__What you will do__.
Copy every line of the entries that includes the word "helix".

(Records from a data source)
/---
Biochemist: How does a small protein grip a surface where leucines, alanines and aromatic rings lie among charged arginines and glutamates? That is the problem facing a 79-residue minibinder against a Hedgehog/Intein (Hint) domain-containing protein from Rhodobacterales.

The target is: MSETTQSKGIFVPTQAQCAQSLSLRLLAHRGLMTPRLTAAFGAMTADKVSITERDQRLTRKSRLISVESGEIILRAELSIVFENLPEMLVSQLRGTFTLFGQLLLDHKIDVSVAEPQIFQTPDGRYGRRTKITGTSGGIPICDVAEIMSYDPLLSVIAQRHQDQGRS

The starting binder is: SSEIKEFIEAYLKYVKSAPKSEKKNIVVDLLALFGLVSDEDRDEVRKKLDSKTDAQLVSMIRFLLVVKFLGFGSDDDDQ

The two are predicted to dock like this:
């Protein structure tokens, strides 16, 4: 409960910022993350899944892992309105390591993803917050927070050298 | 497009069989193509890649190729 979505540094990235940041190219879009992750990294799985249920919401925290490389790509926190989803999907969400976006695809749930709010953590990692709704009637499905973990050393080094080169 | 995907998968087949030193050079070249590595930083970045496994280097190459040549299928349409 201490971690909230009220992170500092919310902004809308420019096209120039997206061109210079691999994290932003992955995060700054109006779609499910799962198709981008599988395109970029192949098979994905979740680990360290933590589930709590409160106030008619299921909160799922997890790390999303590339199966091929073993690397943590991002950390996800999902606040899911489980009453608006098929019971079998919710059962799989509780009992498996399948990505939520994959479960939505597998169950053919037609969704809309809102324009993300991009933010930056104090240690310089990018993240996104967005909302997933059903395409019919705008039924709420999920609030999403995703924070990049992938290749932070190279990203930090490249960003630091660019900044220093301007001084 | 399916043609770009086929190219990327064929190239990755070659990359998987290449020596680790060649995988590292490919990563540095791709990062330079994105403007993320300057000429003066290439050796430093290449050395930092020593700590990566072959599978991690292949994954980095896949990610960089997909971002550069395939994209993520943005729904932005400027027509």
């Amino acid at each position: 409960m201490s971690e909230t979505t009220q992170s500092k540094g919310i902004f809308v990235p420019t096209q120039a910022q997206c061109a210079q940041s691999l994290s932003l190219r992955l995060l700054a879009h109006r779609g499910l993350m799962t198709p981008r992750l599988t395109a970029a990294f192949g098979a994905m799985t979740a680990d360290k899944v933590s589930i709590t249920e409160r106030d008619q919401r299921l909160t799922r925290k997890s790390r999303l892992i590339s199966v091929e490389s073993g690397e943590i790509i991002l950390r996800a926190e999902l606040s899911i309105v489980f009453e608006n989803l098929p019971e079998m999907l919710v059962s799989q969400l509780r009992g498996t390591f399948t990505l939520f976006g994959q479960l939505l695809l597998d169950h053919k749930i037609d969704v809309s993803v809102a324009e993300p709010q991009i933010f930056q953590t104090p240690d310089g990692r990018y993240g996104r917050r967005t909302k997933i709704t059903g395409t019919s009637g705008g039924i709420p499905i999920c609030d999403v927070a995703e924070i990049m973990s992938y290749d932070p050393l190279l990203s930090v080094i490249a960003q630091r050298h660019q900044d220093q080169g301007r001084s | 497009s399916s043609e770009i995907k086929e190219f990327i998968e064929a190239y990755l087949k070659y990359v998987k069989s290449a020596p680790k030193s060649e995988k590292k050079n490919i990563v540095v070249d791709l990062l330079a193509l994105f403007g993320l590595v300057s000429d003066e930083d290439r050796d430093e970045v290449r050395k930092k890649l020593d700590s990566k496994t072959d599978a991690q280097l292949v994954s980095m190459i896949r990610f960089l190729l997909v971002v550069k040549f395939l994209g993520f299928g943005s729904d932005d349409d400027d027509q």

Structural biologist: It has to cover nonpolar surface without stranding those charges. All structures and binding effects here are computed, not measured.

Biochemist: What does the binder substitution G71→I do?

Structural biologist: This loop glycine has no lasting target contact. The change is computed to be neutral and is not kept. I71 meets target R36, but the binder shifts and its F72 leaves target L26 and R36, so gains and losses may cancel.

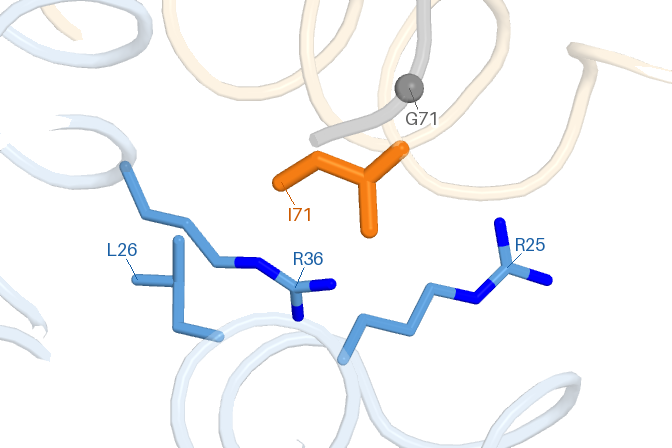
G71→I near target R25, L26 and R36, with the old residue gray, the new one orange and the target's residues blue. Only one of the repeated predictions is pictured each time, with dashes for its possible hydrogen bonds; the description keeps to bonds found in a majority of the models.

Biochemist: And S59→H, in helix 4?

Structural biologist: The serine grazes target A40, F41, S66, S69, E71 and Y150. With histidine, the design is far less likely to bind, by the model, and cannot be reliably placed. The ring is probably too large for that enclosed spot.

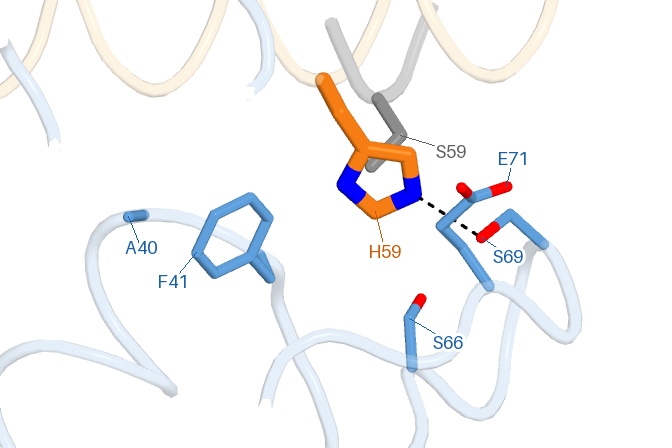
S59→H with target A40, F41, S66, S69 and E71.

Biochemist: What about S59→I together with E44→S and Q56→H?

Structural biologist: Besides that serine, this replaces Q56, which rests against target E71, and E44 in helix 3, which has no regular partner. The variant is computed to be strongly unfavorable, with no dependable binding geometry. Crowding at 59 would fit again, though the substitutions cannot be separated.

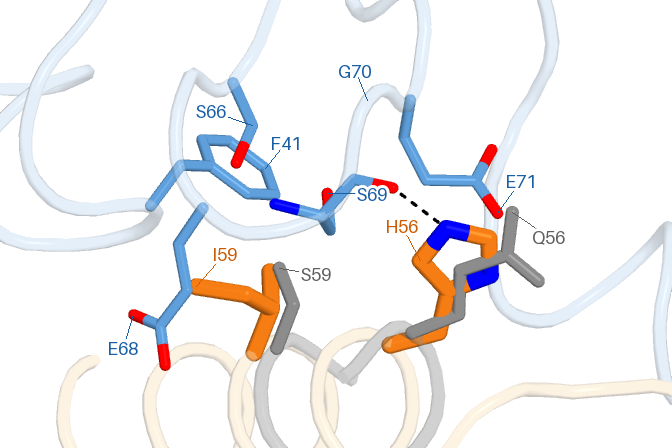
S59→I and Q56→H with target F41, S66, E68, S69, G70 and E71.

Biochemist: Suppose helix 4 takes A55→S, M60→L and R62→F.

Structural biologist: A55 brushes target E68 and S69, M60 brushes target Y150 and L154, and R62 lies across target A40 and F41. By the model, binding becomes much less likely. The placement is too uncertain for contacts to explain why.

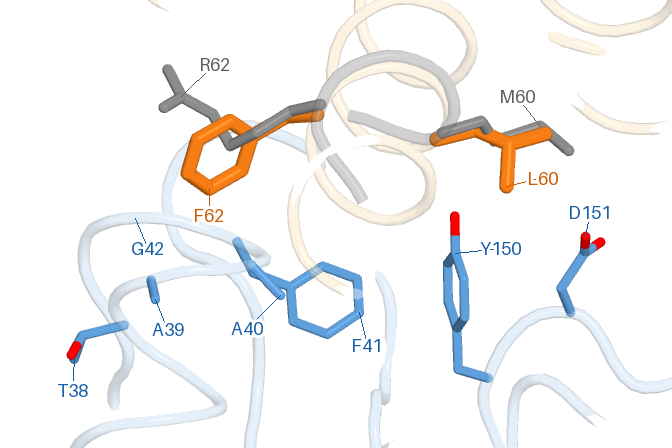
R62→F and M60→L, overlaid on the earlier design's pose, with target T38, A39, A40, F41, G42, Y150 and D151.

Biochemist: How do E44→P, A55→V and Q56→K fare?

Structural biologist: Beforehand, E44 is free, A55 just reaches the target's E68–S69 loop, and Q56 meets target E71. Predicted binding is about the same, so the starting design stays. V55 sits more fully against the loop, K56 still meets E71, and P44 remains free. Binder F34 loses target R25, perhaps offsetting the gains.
\---
__Result__.
Biochemist: And S59→H, in helix 4?
Structural biologist: Besides that serine, this replaces Q56, which rests against target E71, and E44 in helix 3, which has no regular partner. The variant is computed to be strongly unfavorable, with no dependable binding geometry. Crowding at 59 would fit again, though the substitutions cannot be separated.
Biochemist: Suppose helix 4 takes A55→S, M60→L and R62→F.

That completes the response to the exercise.